Coming from a perspective of ignorance when it comes to the structure of fairy tales, traditional and Disneyfied, I feel that Pan's Labryinth reminds the audience about the harshness in the real world and the importance of fairy tales to synthetically create sense and meaning. In the real world, especially for those without power, things happen to most people because of depressing existential circumstance. Fairy tales, however, provide the double roles of helping an audience to escape from that unjust world into one that has reasonable rules of cause and effect (even when breaking rules of nature) while also providing hope that a just world can exist. Just as human minds can conceive of horrible atrocities, they can also imagine a world of meaning that makes sense. And if they make one world in which they can conceive, then they must be able to bring the other world of just relationships into existence.

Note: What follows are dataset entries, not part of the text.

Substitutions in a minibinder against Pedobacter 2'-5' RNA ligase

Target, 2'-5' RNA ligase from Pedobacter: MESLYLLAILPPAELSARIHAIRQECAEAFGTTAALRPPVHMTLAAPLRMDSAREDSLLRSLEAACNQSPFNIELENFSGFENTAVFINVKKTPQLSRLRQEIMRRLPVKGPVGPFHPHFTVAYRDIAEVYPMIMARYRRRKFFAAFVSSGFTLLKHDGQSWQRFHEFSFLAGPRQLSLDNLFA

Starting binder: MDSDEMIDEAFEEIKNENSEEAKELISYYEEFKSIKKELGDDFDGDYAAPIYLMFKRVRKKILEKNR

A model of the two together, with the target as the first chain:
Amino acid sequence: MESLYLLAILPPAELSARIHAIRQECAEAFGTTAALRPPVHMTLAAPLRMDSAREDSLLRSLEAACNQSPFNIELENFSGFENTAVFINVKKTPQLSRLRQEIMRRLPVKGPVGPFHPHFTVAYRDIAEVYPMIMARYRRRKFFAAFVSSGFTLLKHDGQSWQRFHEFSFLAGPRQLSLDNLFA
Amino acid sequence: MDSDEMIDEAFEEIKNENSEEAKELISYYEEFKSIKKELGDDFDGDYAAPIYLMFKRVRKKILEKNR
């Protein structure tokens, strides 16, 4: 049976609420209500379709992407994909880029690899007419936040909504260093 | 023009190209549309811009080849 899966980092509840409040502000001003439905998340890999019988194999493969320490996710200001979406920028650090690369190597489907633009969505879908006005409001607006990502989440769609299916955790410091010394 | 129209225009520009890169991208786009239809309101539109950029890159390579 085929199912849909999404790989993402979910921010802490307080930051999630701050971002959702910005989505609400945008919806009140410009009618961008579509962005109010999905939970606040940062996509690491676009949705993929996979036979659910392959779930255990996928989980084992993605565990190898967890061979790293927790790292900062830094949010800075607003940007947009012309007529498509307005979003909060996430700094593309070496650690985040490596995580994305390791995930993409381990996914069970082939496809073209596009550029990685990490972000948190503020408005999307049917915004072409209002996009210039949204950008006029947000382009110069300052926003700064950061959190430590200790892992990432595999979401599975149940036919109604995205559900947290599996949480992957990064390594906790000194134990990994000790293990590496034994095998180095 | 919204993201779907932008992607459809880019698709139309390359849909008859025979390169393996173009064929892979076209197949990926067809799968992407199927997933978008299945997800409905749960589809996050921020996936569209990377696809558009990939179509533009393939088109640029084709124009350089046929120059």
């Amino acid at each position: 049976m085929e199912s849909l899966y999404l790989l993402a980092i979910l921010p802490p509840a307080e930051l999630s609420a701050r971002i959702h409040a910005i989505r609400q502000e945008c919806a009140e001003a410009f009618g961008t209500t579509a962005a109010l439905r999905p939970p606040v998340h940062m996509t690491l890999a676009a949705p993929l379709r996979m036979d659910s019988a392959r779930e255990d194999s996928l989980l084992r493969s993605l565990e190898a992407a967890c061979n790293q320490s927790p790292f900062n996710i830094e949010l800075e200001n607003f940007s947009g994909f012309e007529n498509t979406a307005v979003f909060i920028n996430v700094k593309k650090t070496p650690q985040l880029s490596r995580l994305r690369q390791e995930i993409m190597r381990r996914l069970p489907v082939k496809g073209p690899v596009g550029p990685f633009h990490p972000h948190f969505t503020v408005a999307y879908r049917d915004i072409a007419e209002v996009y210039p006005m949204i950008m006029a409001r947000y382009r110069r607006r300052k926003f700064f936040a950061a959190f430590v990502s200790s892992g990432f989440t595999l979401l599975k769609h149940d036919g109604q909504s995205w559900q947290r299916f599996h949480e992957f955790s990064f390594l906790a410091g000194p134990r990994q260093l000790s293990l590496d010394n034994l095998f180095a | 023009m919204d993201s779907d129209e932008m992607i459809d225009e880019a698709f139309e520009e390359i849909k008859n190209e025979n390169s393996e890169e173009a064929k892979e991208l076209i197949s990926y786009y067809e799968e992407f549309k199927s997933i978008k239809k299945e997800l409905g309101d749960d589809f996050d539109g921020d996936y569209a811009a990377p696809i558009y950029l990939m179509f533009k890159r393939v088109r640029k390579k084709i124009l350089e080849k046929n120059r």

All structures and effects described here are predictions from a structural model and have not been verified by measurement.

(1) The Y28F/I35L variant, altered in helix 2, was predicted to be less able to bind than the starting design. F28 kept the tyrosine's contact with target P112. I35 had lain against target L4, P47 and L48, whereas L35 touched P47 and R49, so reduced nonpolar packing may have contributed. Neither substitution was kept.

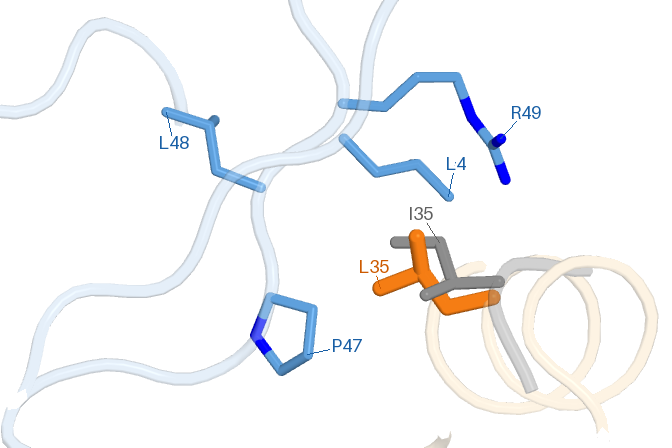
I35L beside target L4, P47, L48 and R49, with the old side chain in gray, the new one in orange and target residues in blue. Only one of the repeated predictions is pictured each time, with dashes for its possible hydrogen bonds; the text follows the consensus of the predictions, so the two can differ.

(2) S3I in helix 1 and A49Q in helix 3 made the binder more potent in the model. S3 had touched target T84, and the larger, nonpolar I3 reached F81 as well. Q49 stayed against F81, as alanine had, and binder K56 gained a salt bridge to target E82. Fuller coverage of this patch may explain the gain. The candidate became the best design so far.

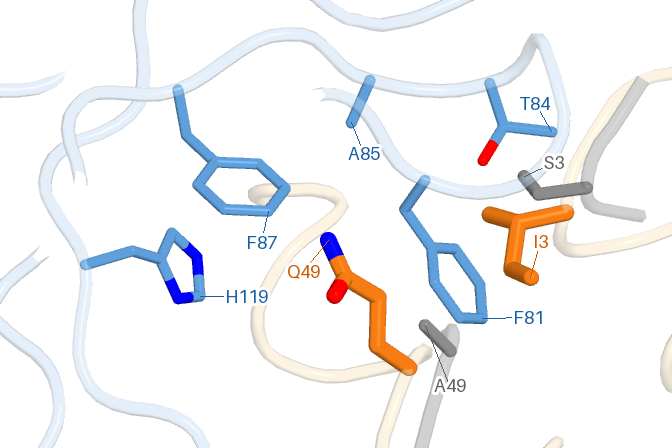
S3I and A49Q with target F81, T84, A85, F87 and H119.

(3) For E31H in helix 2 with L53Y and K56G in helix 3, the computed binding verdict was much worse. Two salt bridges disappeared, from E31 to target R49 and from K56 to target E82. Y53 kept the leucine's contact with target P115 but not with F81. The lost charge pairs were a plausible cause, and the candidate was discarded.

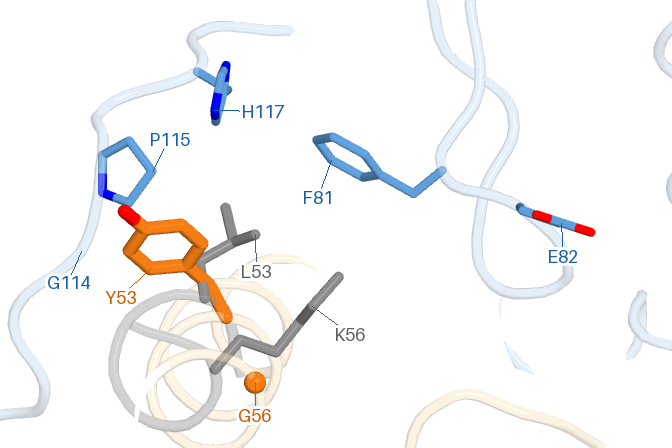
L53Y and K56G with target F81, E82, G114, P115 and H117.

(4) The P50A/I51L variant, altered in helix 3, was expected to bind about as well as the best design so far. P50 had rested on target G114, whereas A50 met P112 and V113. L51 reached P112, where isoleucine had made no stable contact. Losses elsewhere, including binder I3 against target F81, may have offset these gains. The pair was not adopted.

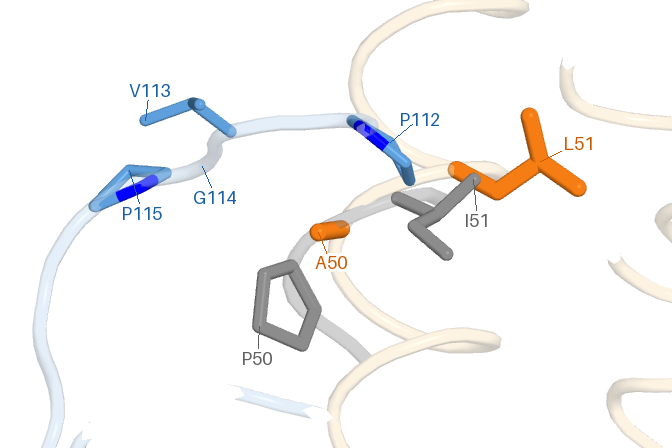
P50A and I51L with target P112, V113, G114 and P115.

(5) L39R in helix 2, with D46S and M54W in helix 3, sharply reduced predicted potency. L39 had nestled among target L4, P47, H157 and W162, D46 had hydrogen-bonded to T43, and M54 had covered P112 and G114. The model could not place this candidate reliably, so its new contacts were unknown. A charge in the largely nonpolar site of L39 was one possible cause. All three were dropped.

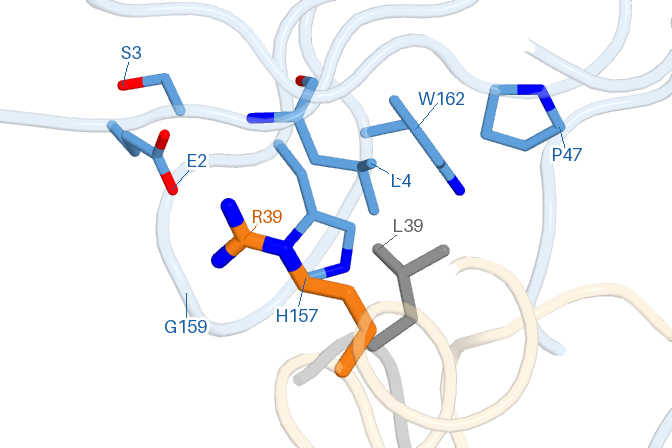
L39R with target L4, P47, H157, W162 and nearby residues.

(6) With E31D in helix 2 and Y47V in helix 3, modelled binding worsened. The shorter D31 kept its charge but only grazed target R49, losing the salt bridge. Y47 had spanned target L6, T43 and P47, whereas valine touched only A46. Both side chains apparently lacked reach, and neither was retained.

Pan's Labryinth may not convince us that this other fantastic realm exists, but it holds a mirror up to humanity. With excellent acting, special effects, cinematography and every storytelling cinematic technique it used, it expertly shows us the many shades of human capability for evil, power and the helplessness that it can create. . .even if it may not tell the whole story (as in that every side of a war may have had the capacity to participate in atrocity). The presentation of drama embroiled Spanish politics that have occurred in the real world raises awareness about a horrible historical situation that hasn't received appropriate coverage, at least, not in the American public school system. In the end, however, it shows the moral depravity of war waged by powermongers, the destruction of meaning by war and powermongers and, on some implicit level, the complicity of those not in command.